Por alguma razão, muitos de nós crescemos com a ideia de que comer salada era uma espécie de castigo. As nossas mães preparavam refeições deliciosas e, posteriormente, colocavam sempre na mesa uma travessa com uma suposta “salada” — tomate, alface e cebola crua — e insistiam para que a comêssemos. “Não te esqueças de comer a salada!” ou “E a salada, quem é que vai comer?”, eram expressões constantes na casa onde cresci.

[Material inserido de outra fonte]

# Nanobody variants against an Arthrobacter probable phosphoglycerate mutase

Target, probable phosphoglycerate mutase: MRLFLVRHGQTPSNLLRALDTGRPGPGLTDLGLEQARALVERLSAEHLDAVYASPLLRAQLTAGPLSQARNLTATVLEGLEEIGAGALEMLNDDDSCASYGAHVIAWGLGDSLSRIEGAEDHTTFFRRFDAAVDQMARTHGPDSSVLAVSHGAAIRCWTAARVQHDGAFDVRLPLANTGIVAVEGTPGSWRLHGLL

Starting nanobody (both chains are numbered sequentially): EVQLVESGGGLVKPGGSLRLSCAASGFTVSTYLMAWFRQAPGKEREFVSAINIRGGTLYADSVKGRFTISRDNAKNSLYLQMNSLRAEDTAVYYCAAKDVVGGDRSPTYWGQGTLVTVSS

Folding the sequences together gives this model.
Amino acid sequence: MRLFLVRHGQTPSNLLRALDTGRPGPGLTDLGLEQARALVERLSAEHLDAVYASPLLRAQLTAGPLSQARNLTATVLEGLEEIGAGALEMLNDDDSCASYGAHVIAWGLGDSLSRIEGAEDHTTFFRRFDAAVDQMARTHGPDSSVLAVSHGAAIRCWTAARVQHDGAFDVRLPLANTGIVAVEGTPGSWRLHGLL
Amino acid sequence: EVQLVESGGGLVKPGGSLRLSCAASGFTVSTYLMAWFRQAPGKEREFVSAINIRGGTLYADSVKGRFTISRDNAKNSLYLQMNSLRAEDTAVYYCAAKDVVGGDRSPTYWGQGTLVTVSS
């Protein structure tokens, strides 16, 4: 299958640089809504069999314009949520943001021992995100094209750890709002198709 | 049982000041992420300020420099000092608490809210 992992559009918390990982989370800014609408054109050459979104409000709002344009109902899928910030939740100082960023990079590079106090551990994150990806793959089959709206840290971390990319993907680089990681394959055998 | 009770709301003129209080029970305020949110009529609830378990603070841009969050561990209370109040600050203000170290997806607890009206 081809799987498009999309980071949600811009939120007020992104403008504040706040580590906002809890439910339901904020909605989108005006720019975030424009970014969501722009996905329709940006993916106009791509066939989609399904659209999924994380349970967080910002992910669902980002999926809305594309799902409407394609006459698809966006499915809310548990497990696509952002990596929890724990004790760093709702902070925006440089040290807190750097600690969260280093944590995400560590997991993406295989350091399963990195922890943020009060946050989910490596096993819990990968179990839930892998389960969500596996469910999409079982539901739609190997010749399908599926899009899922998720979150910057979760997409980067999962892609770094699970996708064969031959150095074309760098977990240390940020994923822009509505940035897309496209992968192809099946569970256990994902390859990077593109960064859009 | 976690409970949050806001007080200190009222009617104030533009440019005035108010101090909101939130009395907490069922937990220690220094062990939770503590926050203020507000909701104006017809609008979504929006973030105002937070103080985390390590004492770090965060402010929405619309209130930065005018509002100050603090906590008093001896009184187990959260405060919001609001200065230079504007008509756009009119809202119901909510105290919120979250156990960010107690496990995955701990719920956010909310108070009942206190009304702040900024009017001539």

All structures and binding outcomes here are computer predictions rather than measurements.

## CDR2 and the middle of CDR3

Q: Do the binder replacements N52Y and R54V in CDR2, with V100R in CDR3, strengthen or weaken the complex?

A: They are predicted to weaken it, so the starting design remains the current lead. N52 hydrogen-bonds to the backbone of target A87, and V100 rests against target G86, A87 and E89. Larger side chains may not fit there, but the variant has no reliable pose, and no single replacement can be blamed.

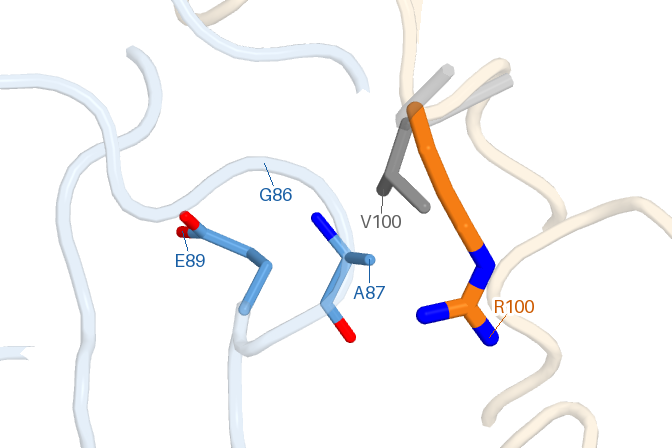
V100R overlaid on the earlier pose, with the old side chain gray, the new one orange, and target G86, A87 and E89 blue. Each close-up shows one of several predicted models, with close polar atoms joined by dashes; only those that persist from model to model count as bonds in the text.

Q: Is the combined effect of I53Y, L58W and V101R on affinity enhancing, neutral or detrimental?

Pelos vistos não fui o único com esta experiência de vida, pois os menus da vasta maioria dos restaurantes de Luanda (e, por extensão, do país) mantêm esta visão redutora do que é uma salada. Parece-me uma espécie de psicóse nacional, como se fizessemos todos parte do mesmo culto. Mesmo tendo acesso a maior quantidade de informação na história da humanidade, com um número inconcebível de receitas na palma da mão, insistimos no mesmo trio. Tomate, alface e cebola crua.
Porquê?
Gostaria um dia de conhecer a pessoa, ou grupo de pessoas, ou organização secreta, seja quem for, que nos incutiu na mente que salada se resume apenas a isto, pois fizeram um trabalho extraordinário.

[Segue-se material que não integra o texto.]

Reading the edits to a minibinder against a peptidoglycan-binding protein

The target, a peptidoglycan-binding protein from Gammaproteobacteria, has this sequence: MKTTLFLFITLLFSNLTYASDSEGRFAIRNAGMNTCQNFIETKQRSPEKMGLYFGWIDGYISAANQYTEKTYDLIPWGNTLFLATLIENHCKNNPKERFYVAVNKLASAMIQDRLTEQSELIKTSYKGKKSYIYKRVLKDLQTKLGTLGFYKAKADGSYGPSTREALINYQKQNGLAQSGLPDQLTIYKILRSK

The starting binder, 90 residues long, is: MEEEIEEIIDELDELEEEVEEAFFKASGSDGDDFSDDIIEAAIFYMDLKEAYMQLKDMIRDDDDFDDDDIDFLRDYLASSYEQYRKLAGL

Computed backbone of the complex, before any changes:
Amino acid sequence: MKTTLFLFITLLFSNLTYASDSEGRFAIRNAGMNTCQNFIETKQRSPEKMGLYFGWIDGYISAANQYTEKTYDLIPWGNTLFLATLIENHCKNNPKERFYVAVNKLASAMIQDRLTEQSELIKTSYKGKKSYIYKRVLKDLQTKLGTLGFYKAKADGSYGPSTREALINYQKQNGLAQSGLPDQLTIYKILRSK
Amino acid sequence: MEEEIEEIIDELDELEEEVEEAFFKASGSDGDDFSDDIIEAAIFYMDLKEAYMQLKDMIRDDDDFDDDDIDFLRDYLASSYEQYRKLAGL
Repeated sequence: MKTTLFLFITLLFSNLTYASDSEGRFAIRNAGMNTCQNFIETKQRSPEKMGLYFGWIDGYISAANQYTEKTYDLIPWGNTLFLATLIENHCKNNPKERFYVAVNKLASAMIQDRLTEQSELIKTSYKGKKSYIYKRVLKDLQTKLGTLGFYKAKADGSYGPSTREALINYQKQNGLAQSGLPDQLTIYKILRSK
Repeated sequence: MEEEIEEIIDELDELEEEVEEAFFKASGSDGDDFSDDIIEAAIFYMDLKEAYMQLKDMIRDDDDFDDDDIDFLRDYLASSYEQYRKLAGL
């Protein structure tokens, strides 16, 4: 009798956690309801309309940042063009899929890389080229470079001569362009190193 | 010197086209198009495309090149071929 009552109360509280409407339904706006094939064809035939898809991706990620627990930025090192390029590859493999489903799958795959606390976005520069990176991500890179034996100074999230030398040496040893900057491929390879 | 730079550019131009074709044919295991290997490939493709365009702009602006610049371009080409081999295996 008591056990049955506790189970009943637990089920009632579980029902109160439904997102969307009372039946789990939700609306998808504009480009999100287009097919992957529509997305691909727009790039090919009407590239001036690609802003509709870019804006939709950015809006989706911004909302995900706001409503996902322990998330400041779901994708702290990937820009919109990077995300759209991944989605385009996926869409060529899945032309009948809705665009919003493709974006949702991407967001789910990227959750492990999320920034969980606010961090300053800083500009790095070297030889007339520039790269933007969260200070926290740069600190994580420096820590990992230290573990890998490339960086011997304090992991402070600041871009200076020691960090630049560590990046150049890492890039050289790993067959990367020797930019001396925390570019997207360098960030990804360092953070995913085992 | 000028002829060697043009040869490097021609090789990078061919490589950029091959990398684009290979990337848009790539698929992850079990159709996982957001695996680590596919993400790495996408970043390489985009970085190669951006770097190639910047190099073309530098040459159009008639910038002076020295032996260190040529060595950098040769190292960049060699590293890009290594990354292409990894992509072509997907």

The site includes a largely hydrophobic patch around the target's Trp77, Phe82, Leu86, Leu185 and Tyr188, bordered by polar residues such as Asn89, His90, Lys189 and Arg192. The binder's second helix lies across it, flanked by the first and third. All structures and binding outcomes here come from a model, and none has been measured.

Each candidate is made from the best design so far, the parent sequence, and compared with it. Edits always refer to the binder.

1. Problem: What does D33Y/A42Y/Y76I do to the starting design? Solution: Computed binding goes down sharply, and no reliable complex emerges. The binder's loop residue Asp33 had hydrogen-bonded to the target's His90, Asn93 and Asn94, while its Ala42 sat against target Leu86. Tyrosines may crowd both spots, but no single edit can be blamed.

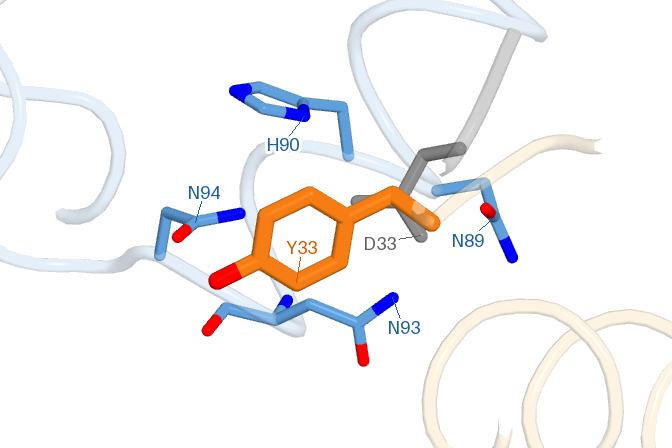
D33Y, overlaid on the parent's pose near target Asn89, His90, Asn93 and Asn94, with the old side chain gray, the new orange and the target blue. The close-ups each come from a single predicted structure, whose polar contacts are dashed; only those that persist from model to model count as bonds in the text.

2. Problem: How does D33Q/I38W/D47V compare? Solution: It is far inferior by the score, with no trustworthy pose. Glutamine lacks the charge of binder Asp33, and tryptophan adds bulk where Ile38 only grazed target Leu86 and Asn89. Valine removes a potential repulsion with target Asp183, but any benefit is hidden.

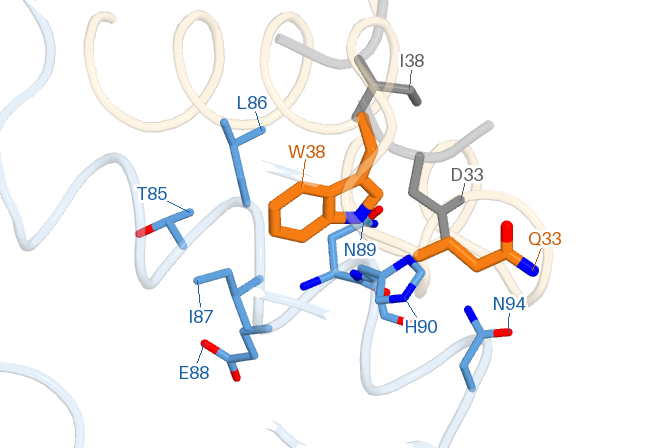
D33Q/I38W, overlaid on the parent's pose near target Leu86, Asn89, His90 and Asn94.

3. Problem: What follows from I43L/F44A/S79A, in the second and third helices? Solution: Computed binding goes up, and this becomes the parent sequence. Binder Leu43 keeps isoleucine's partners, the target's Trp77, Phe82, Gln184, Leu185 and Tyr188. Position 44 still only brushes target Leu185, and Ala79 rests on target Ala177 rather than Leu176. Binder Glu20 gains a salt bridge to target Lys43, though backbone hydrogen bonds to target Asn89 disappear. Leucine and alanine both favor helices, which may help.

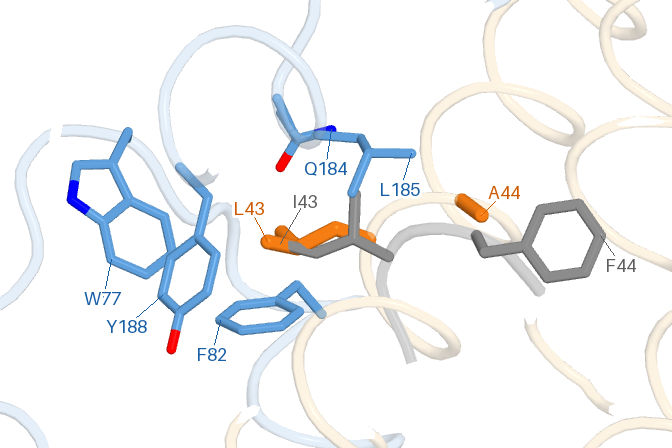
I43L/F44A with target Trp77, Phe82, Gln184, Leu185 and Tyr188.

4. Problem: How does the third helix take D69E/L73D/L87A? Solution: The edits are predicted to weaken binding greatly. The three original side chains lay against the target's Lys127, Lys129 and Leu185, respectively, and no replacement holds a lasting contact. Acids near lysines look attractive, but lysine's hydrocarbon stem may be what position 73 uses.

O grupo, ou organização ou vidente que nos conseguiu convencer de que uma salada consiste apenas em rodelas de tomate, algumas folhas de alface e cebola crua é, talvez, mais influente que o próprio MPLA e tem, possivelmente, a capacidade para realizar um golpe de estado. É mesmo muito poder. E é aqui que o SINSE deve investigar, pois não é possível servirem-nos isto em todo o país como se de um mantra se tratasse. Com tantas folhas nesta terra, com tantos legumes, vegetais, fruta e temperos, como é admissível que a salada seja sempre a mesma nas 18, perdão, 21 províncias deste país?

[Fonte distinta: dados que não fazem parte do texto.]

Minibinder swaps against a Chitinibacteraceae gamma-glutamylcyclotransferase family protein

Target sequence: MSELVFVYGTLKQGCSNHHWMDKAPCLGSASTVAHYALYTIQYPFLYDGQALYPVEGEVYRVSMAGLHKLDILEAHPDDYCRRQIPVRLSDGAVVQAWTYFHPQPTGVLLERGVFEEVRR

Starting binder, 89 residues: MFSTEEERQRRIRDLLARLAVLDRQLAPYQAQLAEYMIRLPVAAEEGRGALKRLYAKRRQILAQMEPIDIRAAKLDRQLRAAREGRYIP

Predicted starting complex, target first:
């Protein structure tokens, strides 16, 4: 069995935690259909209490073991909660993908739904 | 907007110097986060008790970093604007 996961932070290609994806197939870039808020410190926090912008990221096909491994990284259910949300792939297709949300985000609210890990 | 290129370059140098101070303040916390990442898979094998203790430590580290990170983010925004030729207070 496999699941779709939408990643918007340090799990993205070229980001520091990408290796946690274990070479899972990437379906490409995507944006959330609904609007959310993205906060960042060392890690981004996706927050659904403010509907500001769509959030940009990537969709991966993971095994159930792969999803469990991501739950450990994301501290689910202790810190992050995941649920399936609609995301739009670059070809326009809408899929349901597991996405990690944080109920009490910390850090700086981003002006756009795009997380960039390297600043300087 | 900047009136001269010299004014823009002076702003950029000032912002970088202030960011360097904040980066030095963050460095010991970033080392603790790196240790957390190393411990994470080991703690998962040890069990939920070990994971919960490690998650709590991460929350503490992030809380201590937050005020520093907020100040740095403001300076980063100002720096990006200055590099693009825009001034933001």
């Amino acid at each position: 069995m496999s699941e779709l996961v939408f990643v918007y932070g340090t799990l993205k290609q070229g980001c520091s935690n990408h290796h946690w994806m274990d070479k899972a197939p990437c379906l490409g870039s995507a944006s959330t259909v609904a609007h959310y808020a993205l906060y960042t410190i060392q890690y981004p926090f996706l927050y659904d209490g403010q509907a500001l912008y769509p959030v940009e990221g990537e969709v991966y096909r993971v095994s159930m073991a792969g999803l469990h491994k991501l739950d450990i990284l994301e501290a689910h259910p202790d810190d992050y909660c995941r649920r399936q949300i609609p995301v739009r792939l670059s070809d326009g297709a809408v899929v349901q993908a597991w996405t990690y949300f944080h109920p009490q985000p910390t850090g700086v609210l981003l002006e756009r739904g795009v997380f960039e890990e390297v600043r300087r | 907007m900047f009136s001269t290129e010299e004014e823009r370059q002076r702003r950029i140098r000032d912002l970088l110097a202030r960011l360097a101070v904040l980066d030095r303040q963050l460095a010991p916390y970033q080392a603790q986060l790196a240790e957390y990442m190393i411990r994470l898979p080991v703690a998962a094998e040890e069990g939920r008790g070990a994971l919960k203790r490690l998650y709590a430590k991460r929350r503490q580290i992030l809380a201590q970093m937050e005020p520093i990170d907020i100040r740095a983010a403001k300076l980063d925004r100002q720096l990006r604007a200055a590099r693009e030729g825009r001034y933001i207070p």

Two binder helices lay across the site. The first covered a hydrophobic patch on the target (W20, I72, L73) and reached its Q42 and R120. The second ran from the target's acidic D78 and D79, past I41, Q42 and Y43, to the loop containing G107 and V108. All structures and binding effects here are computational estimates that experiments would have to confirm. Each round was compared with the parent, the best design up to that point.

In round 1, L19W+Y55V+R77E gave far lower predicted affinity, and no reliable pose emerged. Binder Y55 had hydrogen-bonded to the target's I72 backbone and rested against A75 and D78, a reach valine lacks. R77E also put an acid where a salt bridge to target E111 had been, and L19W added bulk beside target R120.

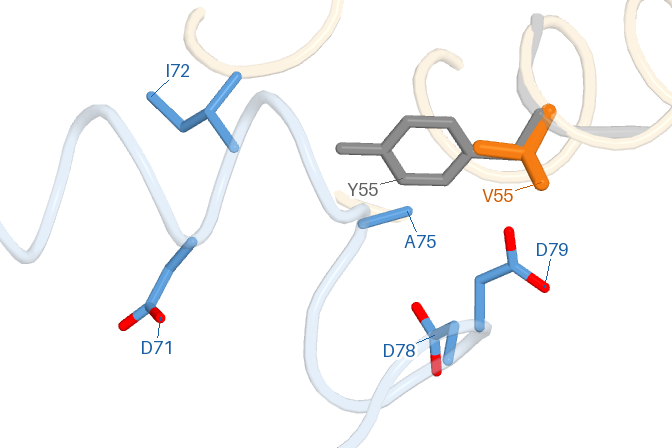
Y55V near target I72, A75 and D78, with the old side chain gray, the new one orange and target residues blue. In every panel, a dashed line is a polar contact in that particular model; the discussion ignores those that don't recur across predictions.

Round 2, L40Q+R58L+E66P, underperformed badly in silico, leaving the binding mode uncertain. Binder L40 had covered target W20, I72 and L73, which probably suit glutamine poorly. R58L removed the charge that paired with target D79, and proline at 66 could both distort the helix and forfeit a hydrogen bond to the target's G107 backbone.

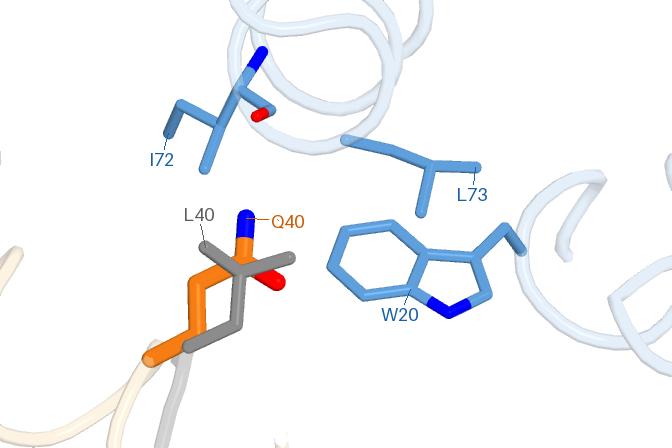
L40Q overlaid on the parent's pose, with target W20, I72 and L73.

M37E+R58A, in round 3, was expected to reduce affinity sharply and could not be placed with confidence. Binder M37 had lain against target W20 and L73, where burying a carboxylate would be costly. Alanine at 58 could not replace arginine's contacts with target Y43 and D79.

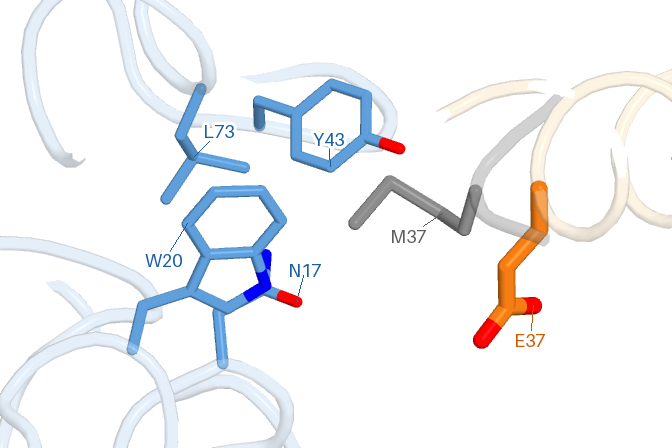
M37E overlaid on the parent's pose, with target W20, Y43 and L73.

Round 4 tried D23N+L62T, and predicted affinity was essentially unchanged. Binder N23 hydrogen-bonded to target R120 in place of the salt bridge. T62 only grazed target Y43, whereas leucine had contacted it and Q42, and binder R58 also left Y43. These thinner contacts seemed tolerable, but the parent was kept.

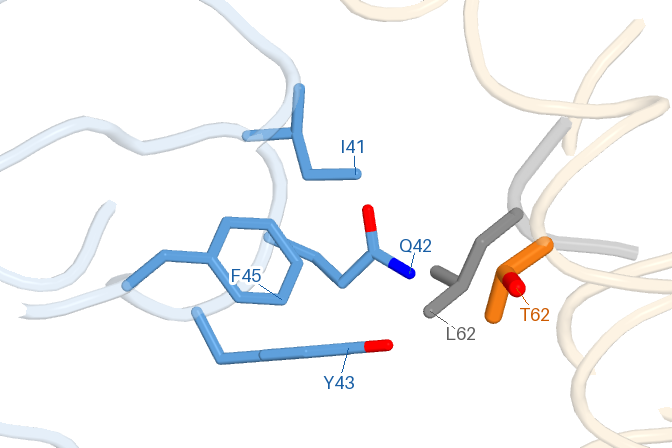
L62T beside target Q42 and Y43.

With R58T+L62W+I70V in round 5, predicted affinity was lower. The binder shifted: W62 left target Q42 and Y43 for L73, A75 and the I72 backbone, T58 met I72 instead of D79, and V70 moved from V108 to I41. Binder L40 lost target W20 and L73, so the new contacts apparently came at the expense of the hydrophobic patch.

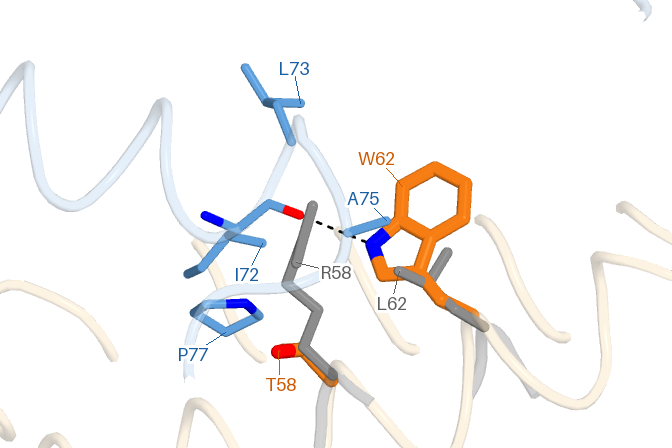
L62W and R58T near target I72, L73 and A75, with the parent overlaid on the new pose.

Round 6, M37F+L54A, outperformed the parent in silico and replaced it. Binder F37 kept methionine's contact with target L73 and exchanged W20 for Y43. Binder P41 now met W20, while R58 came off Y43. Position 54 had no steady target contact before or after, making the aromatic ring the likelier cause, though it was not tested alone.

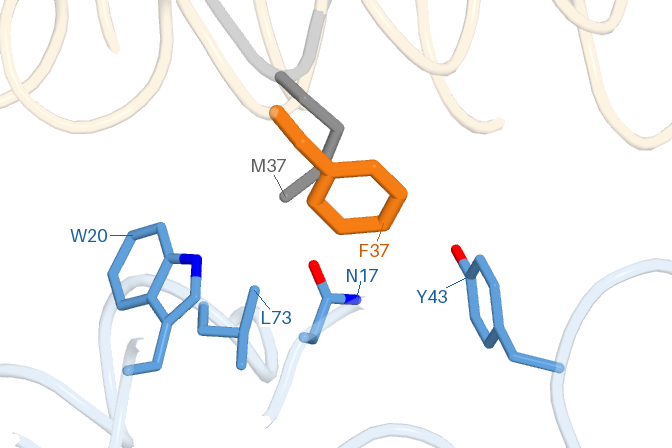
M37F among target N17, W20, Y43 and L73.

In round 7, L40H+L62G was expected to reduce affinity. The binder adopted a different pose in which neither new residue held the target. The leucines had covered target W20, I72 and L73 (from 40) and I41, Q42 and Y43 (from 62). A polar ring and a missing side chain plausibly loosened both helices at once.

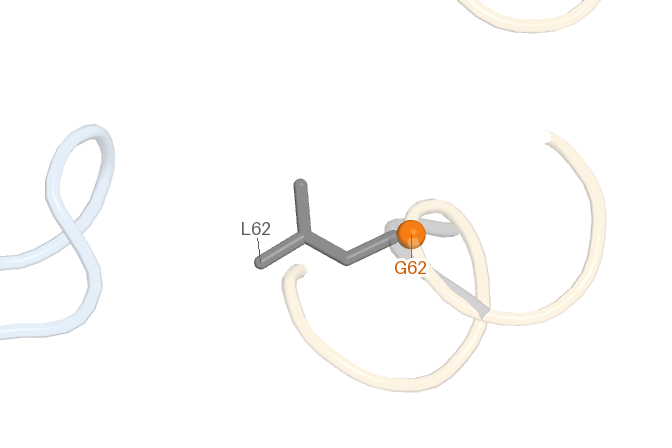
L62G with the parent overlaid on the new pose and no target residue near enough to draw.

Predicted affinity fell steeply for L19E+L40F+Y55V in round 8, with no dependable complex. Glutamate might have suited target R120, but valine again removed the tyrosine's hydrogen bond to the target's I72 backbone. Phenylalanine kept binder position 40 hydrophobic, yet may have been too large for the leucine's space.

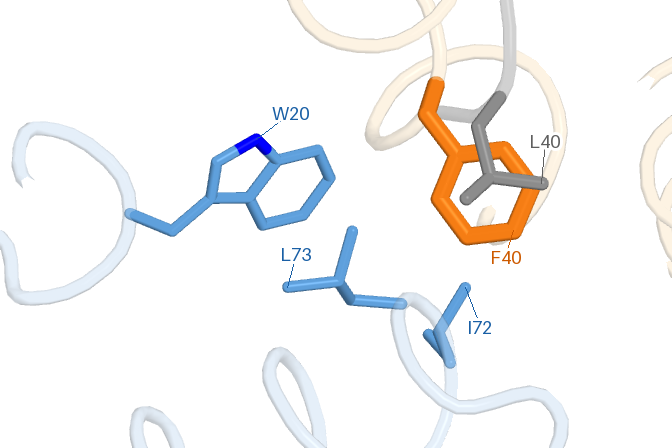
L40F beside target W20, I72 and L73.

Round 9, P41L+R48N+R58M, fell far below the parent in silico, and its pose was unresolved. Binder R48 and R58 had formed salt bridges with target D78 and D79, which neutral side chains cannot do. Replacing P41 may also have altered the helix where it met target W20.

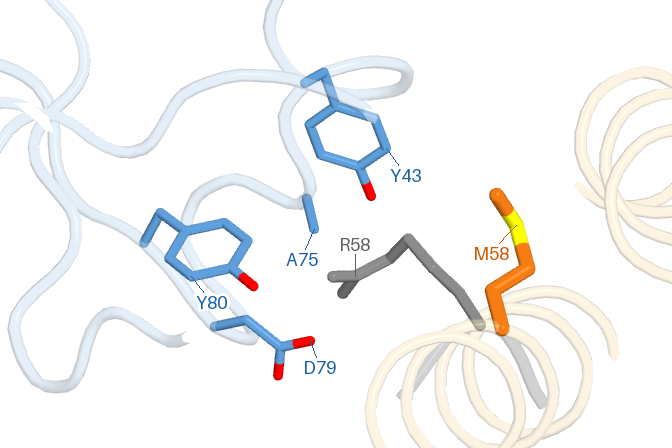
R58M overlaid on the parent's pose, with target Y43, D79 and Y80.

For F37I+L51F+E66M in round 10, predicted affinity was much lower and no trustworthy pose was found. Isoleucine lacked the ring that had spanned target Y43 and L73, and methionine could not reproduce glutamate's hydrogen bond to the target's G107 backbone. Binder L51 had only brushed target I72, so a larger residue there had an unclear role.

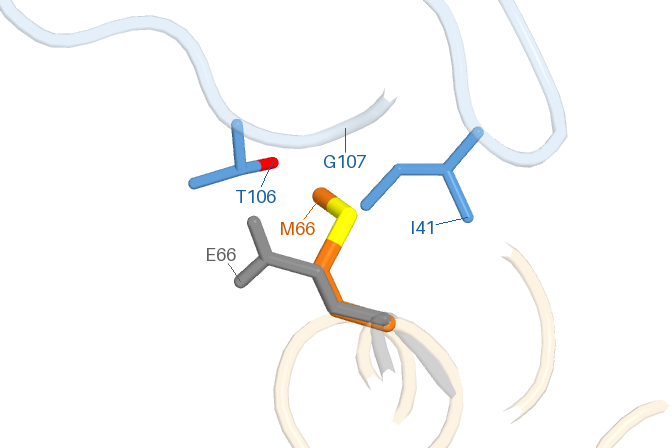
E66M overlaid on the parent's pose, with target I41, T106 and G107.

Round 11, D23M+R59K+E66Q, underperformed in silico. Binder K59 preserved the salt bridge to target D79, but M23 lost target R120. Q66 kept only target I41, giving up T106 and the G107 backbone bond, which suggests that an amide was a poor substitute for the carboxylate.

Os conspiracionistas adoram falar sobre os Illuminati e o Opus Dei. Mas e aqueles que inventaram esta salada?! Como é possível olhar para a infinita variedade de ingredientes disponíveis e concluir: “Nada, alface, tomate e cebola é mesmo a cena toda?” Existirá alguma máfia da salada que vai aos restaurantes e às casas das pessoas ameaçá-las de morte caso violem a sagrada trindade da salada? Haverá por aí algum lobby do alface? Só isso explicaria como é que uma folha tão simples, sem sabor digno de nota, básica e insignificante, conseguiu atingir tal estatuto. Não tem a complexidade da rúcula, aquele sabor apimentado que combina lindamente com limão, pimenta preta e queijo…
Em diversos países, existem conceitos de restauração inteiramente dedicados a saladas. O Sweetgreen, nos EUA, é um dos mais conhecidos. O Chopt é outro exemplo. Geram milhões de dólares apenas a servir saladas. A África do Sul tem também os seus próprios estabelecimentos. Portugal segue esta tendência, e no Brasil a oferta é ainda mais vasta. O mesmo acontece no Senegal, no Quénia, enfim, a lista é grande.
Vivemos numa realidade onde temos acesso fácil a salsa, coentros, rúcula, manjericão, hortelã, funcho, espinafre, alface icebergue, agrião, cebola roxa, beringela, manga, abacate, ananás, laranja, cenoura, pimento, queijos, bacon, carne de porco curada, e tantos outros produtos de qualidade, todos produzidos localmente. A maioria destes produtos até podem ser comprados nas ruas da cidade.
Podemos, juntos e com muito amor, ser mais criativos com as saladas que consumimos e vendemos? Podemos quebrar o lobby do alface? Podemos olhar para a infinidade de receitas e criar saladas que nos orgulham, que fazem uso nos nossos produtos, do nosso paladar?
Será possível quebrar a santa trindade do tomate, alface e cebola crua?